The man’s facial tattoo gave him a permanent scowl. ‘She’s defiling herself with the rancid fruit of her own imperfect body,’ he said. His voice was crisp and metallic. ‘I’m her mentor. Who the fuck are you? You look like Salvador Dalí.’
‘I’m Dean.’
‘I’m Croak. You look offended. Does this offend you?’
Dean looked at Johnny. Something was happening. He was swaying. His eyes were half closed and his chin quivered. The scraping noise grew louder and louder and the lighting erratic. Dean shouted over the mounting chaos.
‘I’m worried about my friend. I don’t think he’s well.’
The man named Croak turned to where Dean had indicated and just then Johnny’s entire body began to shake as though electrified. His mouth fell open. Dean thought he might be screaming or screaming silently or crying. Croak pushed people out of the way and gestured for Dean to come through, and Dean reached Johnny just in time to catch him.
‘Help me carry him out,’ he said to Croak.
Croak motioned into the crowd and seconds later the tall person of indeterminable gender was helping them carry Johnny to the door.
‘Your friend couldn’t take it, huh.’
The gender person addressed Dean in a voice similar to the scraping noise. ‘The reality of female sexuality frightens the bourgeoisie, you know.’
Dean had an idea the gender person might be a woman.
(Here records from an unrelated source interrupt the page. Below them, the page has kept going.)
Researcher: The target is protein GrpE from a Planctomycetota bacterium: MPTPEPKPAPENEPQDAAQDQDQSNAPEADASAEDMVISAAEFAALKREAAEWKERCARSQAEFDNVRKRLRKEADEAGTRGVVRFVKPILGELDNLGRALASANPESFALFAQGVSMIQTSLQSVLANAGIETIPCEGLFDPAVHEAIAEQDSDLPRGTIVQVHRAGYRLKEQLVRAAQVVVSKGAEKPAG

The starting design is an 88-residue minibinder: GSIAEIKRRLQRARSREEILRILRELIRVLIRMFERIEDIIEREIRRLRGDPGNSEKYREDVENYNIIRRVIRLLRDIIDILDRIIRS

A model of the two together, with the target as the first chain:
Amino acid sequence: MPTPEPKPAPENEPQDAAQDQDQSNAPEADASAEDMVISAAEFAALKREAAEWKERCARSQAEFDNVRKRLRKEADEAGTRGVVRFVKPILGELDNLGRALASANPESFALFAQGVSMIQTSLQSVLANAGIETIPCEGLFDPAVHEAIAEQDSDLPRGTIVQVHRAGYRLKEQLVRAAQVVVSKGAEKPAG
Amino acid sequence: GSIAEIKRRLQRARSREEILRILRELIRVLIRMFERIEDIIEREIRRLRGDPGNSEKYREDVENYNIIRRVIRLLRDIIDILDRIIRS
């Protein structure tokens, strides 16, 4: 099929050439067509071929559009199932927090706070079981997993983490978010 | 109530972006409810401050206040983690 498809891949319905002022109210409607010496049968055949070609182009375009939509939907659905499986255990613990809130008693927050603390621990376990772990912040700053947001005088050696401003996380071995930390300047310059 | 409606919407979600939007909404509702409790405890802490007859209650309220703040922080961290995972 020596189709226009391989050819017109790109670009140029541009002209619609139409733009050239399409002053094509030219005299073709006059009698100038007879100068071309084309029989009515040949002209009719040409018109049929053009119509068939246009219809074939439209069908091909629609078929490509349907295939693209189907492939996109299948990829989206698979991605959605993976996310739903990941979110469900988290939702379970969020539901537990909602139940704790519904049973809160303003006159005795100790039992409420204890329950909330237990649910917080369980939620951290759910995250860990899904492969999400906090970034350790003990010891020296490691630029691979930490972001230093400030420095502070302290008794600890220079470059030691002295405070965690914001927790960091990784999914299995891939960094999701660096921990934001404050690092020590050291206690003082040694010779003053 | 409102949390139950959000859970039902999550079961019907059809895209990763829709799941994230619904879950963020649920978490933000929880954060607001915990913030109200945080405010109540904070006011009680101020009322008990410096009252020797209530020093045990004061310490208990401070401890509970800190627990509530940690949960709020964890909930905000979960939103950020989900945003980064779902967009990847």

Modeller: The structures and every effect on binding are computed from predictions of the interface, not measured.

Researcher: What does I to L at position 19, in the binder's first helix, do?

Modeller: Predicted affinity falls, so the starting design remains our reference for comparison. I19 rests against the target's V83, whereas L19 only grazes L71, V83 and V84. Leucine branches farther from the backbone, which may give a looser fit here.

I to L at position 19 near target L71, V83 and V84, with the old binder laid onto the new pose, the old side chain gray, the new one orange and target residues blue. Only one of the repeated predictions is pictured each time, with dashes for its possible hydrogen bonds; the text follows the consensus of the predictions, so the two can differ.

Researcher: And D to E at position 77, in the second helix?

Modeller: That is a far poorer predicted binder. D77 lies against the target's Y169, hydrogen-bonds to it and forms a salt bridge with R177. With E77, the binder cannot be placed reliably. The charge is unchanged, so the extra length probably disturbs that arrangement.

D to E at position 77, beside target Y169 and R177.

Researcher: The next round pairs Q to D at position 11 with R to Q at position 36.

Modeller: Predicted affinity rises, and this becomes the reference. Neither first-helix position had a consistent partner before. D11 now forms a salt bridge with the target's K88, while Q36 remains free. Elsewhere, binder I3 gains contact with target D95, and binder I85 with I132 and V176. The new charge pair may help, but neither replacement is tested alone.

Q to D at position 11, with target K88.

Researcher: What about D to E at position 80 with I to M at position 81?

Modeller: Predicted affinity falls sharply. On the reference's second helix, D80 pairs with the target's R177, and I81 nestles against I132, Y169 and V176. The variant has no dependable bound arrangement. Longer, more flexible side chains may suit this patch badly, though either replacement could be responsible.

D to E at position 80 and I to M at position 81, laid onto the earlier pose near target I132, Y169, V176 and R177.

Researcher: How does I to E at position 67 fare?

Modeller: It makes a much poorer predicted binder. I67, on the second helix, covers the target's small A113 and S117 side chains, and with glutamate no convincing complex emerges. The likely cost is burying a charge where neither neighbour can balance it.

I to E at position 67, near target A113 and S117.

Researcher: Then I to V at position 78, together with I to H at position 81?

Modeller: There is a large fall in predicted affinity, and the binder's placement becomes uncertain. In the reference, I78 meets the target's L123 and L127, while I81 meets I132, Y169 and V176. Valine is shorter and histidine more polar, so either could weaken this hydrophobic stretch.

She sounded kinder than she looked.
‘And the anus,’ she said, ‘is the grave of human dignity.’
It was cool outside and there was a drizzle and in the distance there were sirens. Croak gave the gender person a conspiratorial smirk and the two of them put Johnny down on the pavement and walked back inside. They looked hot and spent and happy and full of life. Johnny’s eyes were opening.
‘What’s going on, man?’ Dean said.
‘I have no idea,’ Johnny said, entrusting to Dean his full weight.
‘D’you know,’ he said finally, ‘I think I’m just really bored.’
Dean understood now that for the last two minutes or so Johnny had been wrenching open his mouth in a single, big yawn. Whistler came to steady them both and offered Johnny a cigarette with the filter snapped off and Johnny smiled at it as one smiles at a child. Then he shrugged pleasantly and craned his neck like a howling wolf. Whistler gave him a light and it was then, as the flame dashed out towards Johnny’s face, that Dean had the sensation that Johnny was entirely transparent, that the brickwork and shimmering pavement shone through him, each ground-out cigarette and blackened chewing gum visible beneath the intricate geometry of his suit. It lasted no longer than a split second, but the sensation was so vivid that Dean thought Whistler must have seen it, too.
The talking girl was upon them again.
‘What’s with him?’ she said. ‘I thought there wasn’t any booze.’
‘Would you please shut up for one second,’ said Whistler and took out a cigarette for himself. The girl looked offended.